A feature that is particularly convenient for emerging multimode applications is that the TxM module can designate an unused port as a pass-through port for independent WCDMA Tx/Rx signals. In today's era of transition to multimode applications, the market often creates a need for a quick bundling solution that utilizes independent WCDMA and GSM/GRPS RF chains. The ability to utilize an unused port for switch control in a GSM/GPRS TxM eliminates the need for a separate ASM and matching components to support the WCDMA RF chain. This solution saves both cost and size, both of which are very important for this emerging market.

RFMD has tested and characterized the linearity and intermodulation capabilities of this pHEMT switch port at WCDMA frequencies and power levels. The results show that it is feasible to use one of the Rx ports as a WCDMA channel. The characterization includes intermodulation measurements, insertion loss, ACP degradation, harmonic generation, and heat generated by the pHEMT switch.

Other features of the TxM modules include ease of use, built-in 8KV ESD protection circuitry, and reduced external component count. TxM modules offer both improved performance and ease of use, which are often not available simultaneously in mobile phone designs. One of the "ease of use" features found in most commercial TxM modules is the integrated ESD protection at the antenna port. It includes an on-board susceptor circuit to suppress any high voltage glitches due to damage to modem components. This is a very useful feature because the protection capabilities of most SAW filters in the Rx path against ESD transients are very questionable.

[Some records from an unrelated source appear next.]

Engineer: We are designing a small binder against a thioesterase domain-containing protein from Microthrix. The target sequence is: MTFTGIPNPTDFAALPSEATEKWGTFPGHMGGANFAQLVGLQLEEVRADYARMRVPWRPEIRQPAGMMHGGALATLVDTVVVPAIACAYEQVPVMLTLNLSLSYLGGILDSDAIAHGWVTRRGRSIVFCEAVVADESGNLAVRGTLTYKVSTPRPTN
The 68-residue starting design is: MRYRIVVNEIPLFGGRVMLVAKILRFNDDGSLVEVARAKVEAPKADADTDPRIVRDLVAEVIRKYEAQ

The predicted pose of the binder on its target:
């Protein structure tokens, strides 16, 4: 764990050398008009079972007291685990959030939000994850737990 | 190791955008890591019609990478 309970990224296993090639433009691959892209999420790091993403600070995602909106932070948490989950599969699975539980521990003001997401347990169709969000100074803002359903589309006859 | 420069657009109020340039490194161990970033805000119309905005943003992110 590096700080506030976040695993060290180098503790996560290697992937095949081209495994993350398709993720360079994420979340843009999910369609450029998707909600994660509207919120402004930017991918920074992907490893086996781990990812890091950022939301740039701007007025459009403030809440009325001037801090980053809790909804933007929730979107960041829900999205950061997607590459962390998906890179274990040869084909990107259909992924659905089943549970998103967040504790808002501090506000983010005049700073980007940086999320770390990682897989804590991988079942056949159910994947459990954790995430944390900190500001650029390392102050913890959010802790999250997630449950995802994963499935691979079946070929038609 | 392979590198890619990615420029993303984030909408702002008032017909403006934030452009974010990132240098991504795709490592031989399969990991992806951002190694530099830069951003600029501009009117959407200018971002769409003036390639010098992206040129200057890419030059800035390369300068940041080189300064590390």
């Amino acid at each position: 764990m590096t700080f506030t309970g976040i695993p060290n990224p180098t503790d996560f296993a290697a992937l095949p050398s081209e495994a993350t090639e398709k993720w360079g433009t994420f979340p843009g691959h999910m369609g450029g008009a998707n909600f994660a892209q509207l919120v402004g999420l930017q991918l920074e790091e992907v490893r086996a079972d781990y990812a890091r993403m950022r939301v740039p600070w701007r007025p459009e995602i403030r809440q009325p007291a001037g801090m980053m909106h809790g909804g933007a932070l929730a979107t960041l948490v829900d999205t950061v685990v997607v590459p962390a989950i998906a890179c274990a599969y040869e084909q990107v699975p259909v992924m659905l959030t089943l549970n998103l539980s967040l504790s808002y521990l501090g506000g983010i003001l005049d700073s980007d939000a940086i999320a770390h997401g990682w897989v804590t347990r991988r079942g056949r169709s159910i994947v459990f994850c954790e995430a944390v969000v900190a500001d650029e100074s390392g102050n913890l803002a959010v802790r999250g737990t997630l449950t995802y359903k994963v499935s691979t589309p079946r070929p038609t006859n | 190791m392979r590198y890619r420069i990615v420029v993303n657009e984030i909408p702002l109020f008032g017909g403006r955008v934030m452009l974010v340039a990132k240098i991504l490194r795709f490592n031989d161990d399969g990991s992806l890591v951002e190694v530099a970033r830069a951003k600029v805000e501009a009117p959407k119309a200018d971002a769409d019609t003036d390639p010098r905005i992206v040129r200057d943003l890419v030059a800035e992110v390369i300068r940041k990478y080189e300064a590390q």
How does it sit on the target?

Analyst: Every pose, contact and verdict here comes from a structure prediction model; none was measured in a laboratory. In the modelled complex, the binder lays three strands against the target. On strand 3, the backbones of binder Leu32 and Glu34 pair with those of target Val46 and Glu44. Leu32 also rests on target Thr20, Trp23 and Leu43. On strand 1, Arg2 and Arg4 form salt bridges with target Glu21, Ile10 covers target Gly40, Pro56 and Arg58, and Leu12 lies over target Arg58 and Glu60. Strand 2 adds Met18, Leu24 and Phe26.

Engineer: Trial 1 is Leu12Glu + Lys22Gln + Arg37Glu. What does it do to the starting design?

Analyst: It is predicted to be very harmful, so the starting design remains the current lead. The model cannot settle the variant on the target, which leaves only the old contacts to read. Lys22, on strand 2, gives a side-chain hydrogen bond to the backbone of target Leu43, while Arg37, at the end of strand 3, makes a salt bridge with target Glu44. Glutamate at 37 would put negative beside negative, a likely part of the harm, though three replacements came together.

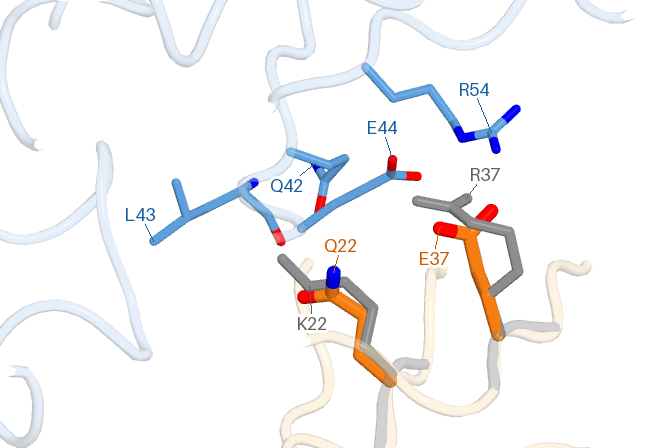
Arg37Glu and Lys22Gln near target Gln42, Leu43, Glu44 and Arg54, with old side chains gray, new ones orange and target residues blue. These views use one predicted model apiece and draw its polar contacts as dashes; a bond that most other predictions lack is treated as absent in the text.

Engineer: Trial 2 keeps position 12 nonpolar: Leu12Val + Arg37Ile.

In addition, these ESD filters fully comply with the 8KV contact discharge requirements of IEC 61000-4-2.

In addition to allowing designers to achieve higher levels of performance, TxM modules also require fewer external components, which is also very important. As part of the future development trend, new generations of integrated modules continue to face the challenge of reducing the number of external components required to implement RF solutions.

The same challenges are faced by TxM modules. In fact, TxM modules specifically take these integration requirements as a fundamental premise of their existence. TxM modules not only reduce the number of external components, but also eliminate the need for sensitive internal component matching circuits. Compared with other implementations of the same function, TxM modules can help designers reduce the overall layout size. Typical figures show that compared with competitive PA+ASM solutions, a 30% to 50% layout area reduction can be achieved.

Reduce phone platform development time

The TxM module is a very robust solution, which can be directly attributed to the use of internal matching circuits. The real benefit is the reduction of development costs. In addition, the TxM solution will greatly reduce development time and time to market.